Sail-World is more than happy to receive your stories and images -be they profiles of people and boats, cruising destinations, tuning, tactics, techniques, safety and seamanship, reports on regattas or indeed just about anything to do with sailing. We are happy to review and publish appropriate articles and pictures.
Ideally, we need you to submit both copy and pictures via our special upload system, which ensures we receive your contribution, with correct titles, image captions etc. The reason for using the upload system and forms is that reduced our editing time dramatically - by a factor of 10 - so your chances of being published quickly are very high.
Any story sent through the Submit feature is automatically advised to the editor of your region, and when the finished story goes online you receive an email back with the URL, and the regions to which it has been sent. You can email this to friends, club members, class members, or regatta competitors and use it to construct thank you notes to sponsors - with proof that they have been published.

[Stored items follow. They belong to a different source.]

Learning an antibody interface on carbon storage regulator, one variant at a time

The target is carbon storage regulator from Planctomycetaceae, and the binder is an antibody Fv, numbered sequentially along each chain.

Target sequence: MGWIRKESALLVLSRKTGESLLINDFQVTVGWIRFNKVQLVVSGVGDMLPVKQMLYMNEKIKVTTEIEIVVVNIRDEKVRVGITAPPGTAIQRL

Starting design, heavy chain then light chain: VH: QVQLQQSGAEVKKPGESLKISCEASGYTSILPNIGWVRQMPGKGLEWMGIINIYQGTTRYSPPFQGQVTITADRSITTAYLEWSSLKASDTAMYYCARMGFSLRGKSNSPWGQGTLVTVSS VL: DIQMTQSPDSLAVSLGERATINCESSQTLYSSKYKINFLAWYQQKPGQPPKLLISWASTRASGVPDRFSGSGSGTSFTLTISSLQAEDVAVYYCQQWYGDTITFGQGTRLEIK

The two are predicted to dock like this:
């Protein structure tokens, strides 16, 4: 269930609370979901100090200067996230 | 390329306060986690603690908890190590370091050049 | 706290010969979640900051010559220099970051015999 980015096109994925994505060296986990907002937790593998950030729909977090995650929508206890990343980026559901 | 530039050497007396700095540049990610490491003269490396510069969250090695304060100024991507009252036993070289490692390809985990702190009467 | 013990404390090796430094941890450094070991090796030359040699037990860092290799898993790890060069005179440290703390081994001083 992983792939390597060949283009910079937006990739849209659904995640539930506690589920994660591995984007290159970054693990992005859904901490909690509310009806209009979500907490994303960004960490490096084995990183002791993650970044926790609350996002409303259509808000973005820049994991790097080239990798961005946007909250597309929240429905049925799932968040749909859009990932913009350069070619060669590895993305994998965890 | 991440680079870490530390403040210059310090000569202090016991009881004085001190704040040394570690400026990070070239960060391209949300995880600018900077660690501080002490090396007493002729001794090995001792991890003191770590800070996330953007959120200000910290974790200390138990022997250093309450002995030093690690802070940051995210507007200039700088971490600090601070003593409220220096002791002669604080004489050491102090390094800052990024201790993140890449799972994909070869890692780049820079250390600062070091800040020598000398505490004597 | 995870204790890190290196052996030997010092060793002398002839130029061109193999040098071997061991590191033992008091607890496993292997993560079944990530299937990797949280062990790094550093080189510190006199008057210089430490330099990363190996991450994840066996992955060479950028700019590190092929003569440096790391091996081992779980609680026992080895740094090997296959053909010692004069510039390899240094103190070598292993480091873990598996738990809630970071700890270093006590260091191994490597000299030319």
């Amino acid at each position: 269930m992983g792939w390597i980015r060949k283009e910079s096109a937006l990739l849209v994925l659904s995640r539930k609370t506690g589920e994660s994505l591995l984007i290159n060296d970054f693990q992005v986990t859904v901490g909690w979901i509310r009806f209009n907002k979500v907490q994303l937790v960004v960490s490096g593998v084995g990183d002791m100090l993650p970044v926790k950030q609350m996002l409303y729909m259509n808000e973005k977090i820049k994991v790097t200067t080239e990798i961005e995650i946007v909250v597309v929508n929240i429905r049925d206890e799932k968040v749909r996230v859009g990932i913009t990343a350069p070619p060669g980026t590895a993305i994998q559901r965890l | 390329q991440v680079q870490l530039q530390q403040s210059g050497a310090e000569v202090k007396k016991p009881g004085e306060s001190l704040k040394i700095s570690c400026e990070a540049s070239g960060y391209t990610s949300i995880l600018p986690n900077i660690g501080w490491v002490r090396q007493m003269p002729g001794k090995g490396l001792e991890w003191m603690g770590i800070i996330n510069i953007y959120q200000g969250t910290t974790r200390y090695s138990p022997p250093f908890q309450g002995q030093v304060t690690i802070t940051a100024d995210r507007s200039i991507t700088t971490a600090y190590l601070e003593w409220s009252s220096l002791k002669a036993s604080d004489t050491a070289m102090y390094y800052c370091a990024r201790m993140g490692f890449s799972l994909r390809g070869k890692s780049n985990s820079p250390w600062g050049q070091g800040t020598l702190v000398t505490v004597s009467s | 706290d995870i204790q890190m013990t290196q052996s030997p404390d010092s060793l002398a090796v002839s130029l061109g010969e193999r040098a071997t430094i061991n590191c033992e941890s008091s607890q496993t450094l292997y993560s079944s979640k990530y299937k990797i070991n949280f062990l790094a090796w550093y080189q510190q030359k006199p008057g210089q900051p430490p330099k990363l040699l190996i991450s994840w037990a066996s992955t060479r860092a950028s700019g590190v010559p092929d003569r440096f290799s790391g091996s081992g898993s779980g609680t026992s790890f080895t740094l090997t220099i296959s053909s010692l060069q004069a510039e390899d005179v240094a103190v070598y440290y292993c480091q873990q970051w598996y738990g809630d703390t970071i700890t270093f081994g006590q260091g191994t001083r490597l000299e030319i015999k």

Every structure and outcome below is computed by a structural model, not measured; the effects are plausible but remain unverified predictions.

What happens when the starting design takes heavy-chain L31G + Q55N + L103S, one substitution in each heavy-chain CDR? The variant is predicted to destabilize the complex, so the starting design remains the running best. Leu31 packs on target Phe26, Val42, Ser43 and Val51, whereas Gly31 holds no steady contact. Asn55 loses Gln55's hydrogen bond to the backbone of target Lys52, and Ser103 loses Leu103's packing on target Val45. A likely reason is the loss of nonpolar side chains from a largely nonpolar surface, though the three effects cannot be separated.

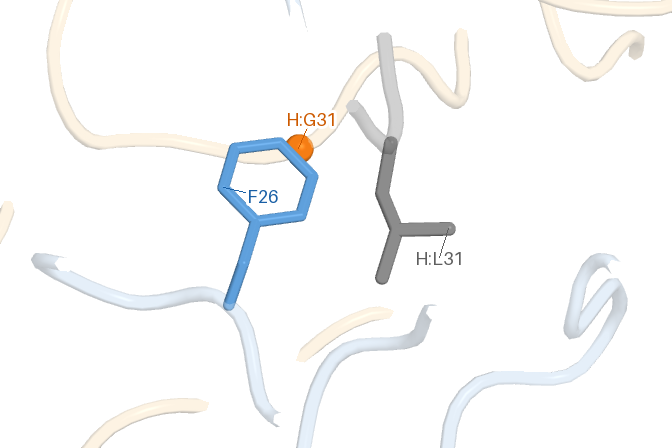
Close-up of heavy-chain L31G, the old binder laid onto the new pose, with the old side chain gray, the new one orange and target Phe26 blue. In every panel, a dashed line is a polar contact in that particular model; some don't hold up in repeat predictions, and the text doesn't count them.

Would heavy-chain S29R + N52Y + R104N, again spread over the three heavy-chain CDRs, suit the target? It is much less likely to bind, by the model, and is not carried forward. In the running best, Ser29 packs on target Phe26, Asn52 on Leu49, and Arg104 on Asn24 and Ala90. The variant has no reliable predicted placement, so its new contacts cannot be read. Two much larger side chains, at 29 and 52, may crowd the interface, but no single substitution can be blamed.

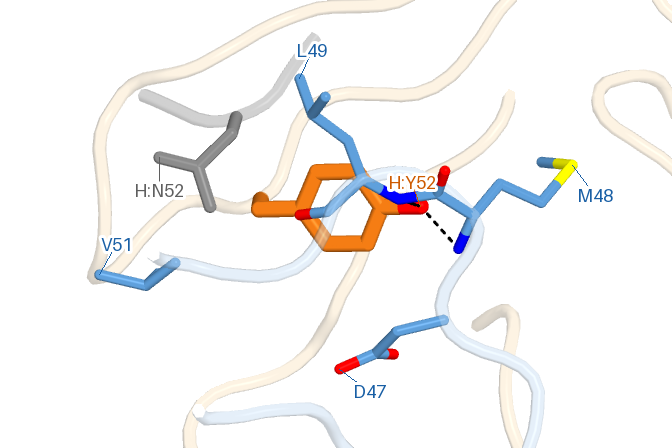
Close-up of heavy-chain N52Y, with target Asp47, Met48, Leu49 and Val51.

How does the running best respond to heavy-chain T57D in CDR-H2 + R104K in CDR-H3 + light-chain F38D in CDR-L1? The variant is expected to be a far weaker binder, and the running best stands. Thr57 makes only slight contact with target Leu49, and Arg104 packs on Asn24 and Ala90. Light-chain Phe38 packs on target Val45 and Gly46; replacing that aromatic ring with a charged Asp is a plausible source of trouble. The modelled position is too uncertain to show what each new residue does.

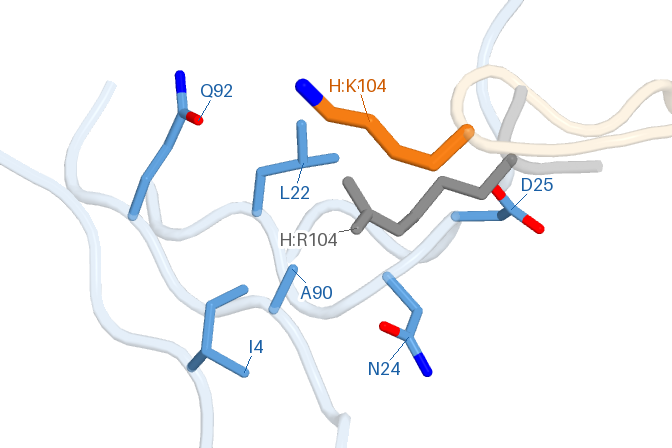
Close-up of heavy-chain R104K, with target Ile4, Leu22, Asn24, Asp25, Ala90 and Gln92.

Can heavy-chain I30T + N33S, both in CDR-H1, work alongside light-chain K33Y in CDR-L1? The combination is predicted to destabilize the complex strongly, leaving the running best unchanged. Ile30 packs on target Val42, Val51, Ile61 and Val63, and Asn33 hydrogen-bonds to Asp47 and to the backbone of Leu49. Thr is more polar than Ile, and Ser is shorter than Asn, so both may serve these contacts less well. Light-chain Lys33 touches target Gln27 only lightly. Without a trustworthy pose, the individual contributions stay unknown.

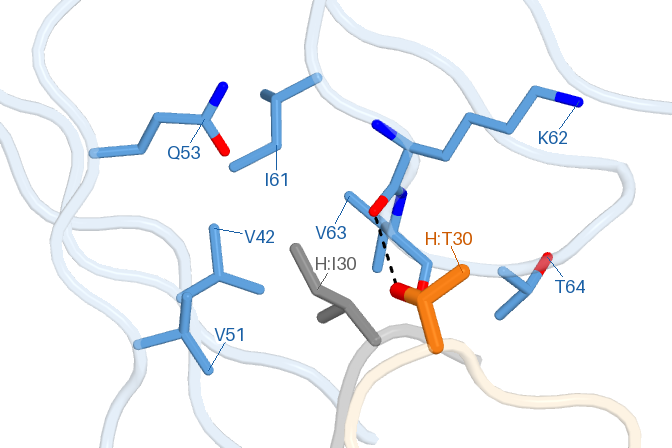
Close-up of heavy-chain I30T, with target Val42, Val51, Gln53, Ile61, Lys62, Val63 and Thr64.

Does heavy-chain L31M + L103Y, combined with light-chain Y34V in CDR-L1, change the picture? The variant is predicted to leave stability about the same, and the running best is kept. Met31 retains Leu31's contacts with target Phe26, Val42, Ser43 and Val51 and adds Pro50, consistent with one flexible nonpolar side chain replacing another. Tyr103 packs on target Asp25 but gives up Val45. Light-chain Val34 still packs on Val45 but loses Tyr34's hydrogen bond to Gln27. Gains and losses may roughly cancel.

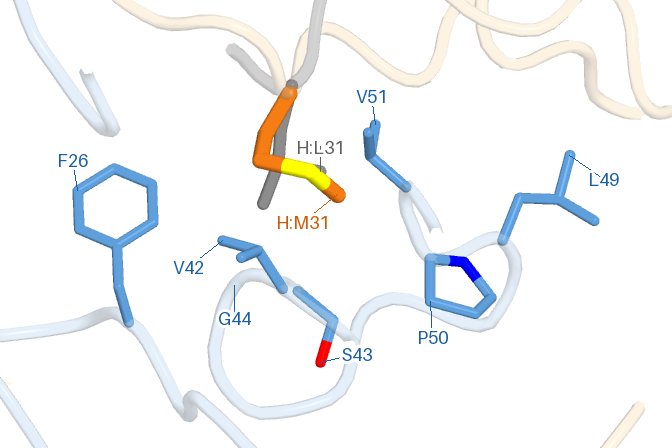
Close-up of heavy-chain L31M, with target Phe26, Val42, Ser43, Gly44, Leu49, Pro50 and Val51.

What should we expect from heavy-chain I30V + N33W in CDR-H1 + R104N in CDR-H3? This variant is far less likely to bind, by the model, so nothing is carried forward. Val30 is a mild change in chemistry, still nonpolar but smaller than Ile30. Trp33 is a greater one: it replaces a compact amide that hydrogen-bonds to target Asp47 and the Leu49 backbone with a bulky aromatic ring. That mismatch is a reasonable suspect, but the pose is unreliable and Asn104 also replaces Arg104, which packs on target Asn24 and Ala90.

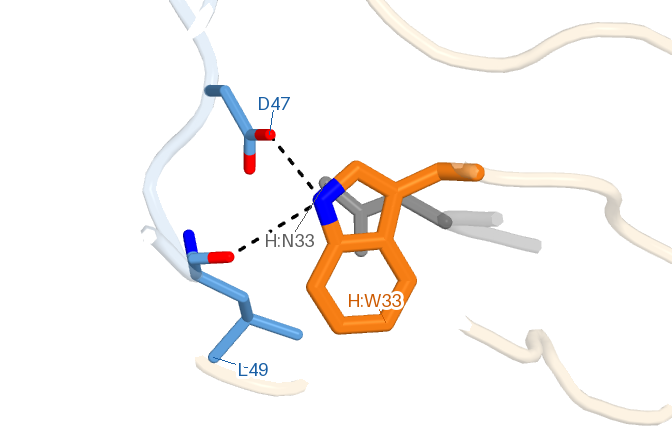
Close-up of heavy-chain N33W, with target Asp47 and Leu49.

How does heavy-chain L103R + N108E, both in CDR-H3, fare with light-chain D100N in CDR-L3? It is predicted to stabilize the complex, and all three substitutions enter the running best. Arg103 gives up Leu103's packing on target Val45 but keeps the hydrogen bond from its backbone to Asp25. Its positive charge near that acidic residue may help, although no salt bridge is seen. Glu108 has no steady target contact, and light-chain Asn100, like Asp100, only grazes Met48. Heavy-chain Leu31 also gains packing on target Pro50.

They'll be keen to sponsor you again, if you can show them the value you deliver.
In the same vein, don't just leave it until the finish of the regatta to do a report - do a preview, and a report each day. Mention your sponsors in each and they will get many times the exposure they would, had you done just a single report. Also you'll build a following for your class, club and events - which will help bring new sailors into your fold - so your class or club grows. Look upon your reports as free marketing.
To submit News, Articles and Images into Sail-World & Powerboat-World and MarineBusiness-World.com Click here or any time look at the top right hand side of the site, where is says Submit News & Images
You don't need a $30,000 camera and a 100ft lens to take great shots - we've run images that people have taken on iPhones - and most small digital cameras are quite adequate. Just make sure you get close enough to your subject to fill the frame - a shot from the start boat or finish by one of the race committee is fine - or from a mark boat at a rounding mark. Most of the professionals take their shots at these points in the course - where the action is coming to them - so they don't have to chase it.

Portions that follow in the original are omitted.